A Moving Poems production in which I experimented with some abstract live footage meant to evoke animation. I sourced the
text—by American poet Sarah Sloat—from The Poetry Storehouse, where I also used one of the sound recordings, a reading by poet Amy Miller, to pace the titling, but then removed it from the soundtrack.

This replaces an earlier video I made for the same poem that I was never quite happy with, because its point of departure from the text was a bit too obvious and clever for my taste. (That one never made it onto Moving Poems.) The footage this time is a clip of fiber optic tips from Beachfront B-Roll, source of some the least generic free stock footage on the web, and the soundtrack is a public-domain field recording from Freesound.org of a prairie in eastern Oregon, complete with meadowlarks.

Speaking of Freesound, they’re currently on a fundraising campaign to cover their development and maintenance costs, which I’m guessing are not insignificant. Please give if you can. They’re a great resource for filmmakers and audiophiles.
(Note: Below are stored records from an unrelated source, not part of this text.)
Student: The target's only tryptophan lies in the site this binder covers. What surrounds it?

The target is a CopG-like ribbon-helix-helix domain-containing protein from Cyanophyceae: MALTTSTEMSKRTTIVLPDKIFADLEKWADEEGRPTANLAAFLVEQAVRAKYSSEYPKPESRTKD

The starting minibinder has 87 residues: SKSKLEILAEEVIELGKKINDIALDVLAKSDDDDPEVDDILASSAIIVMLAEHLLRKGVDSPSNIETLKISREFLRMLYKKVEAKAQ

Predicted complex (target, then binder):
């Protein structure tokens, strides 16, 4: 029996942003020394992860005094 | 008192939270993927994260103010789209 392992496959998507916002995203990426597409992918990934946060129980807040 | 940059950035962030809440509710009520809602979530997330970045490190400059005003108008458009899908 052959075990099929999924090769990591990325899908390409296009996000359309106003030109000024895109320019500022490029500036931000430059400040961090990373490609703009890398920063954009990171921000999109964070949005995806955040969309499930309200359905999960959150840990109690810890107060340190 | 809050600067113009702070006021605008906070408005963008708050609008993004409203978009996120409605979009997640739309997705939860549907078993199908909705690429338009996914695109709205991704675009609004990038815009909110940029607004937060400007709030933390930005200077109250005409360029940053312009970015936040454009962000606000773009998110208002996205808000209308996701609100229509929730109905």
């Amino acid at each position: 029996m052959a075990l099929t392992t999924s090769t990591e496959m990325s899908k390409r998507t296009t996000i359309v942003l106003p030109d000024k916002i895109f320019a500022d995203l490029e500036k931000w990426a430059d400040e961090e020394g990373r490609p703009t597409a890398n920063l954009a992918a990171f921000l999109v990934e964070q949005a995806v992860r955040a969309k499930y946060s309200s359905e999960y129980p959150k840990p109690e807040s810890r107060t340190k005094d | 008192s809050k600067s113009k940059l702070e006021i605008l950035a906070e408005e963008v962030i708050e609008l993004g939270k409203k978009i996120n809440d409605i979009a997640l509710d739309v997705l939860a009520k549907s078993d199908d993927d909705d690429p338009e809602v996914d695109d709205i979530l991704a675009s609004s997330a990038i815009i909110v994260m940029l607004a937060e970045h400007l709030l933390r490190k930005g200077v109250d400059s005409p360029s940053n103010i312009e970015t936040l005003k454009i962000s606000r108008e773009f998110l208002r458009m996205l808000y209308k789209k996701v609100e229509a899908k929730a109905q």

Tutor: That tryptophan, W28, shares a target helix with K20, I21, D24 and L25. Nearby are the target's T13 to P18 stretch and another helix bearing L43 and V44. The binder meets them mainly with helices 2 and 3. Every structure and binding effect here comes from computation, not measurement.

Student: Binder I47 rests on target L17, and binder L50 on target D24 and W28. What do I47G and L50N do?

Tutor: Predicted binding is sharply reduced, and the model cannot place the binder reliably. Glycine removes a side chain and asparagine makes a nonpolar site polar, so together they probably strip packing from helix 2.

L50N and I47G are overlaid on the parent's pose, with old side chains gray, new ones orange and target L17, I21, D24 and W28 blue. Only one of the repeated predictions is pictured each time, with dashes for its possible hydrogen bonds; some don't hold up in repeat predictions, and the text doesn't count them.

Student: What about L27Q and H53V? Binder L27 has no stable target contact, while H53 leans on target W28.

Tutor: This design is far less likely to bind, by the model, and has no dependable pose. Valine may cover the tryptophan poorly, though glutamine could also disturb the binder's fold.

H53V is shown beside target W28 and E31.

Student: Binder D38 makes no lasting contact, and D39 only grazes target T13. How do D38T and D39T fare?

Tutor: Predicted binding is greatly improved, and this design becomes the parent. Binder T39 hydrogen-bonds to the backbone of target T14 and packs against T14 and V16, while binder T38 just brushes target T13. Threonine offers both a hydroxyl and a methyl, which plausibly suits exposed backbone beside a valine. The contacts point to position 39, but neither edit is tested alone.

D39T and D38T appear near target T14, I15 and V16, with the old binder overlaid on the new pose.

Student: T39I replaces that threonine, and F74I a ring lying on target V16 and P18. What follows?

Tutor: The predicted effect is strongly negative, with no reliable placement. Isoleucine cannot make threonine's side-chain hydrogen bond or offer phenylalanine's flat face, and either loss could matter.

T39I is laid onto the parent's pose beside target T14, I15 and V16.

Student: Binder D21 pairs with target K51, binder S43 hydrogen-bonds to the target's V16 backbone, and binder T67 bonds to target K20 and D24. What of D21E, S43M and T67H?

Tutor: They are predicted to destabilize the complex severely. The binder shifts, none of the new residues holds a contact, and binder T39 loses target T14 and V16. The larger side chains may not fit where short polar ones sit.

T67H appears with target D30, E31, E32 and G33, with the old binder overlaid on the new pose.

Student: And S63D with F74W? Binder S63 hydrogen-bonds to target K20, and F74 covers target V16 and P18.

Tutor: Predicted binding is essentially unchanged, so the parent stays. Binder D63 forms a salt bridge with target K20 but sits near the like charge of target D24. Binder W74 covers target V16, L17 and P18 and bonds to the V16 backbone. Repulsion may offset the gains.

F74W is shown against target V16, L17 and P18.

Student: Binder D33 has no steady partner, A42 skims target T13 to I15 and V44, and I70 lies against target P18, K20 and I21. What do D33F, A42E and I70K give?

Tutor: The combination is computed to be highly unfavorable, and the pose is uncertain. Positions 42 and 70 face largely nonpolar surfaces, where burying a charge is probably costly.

Backstory by Rachel Kessler

An author-made videopoem by Seattle-based writer and artist Rachel Kessler. Here’s the Vimeo description:

This poem, “Backstory,” first appeared in Poetry Northwest, Winter & Spring 2015 Issue. I wrote it while collaborating with visual artist Leo Saul Berk on a public art project that included a series of linked, looping palindromic story-poems about the Willamette River in Portland, OR. I shot this video in Seattle early one morning out walking my dog, Smudge, along Lake Washington.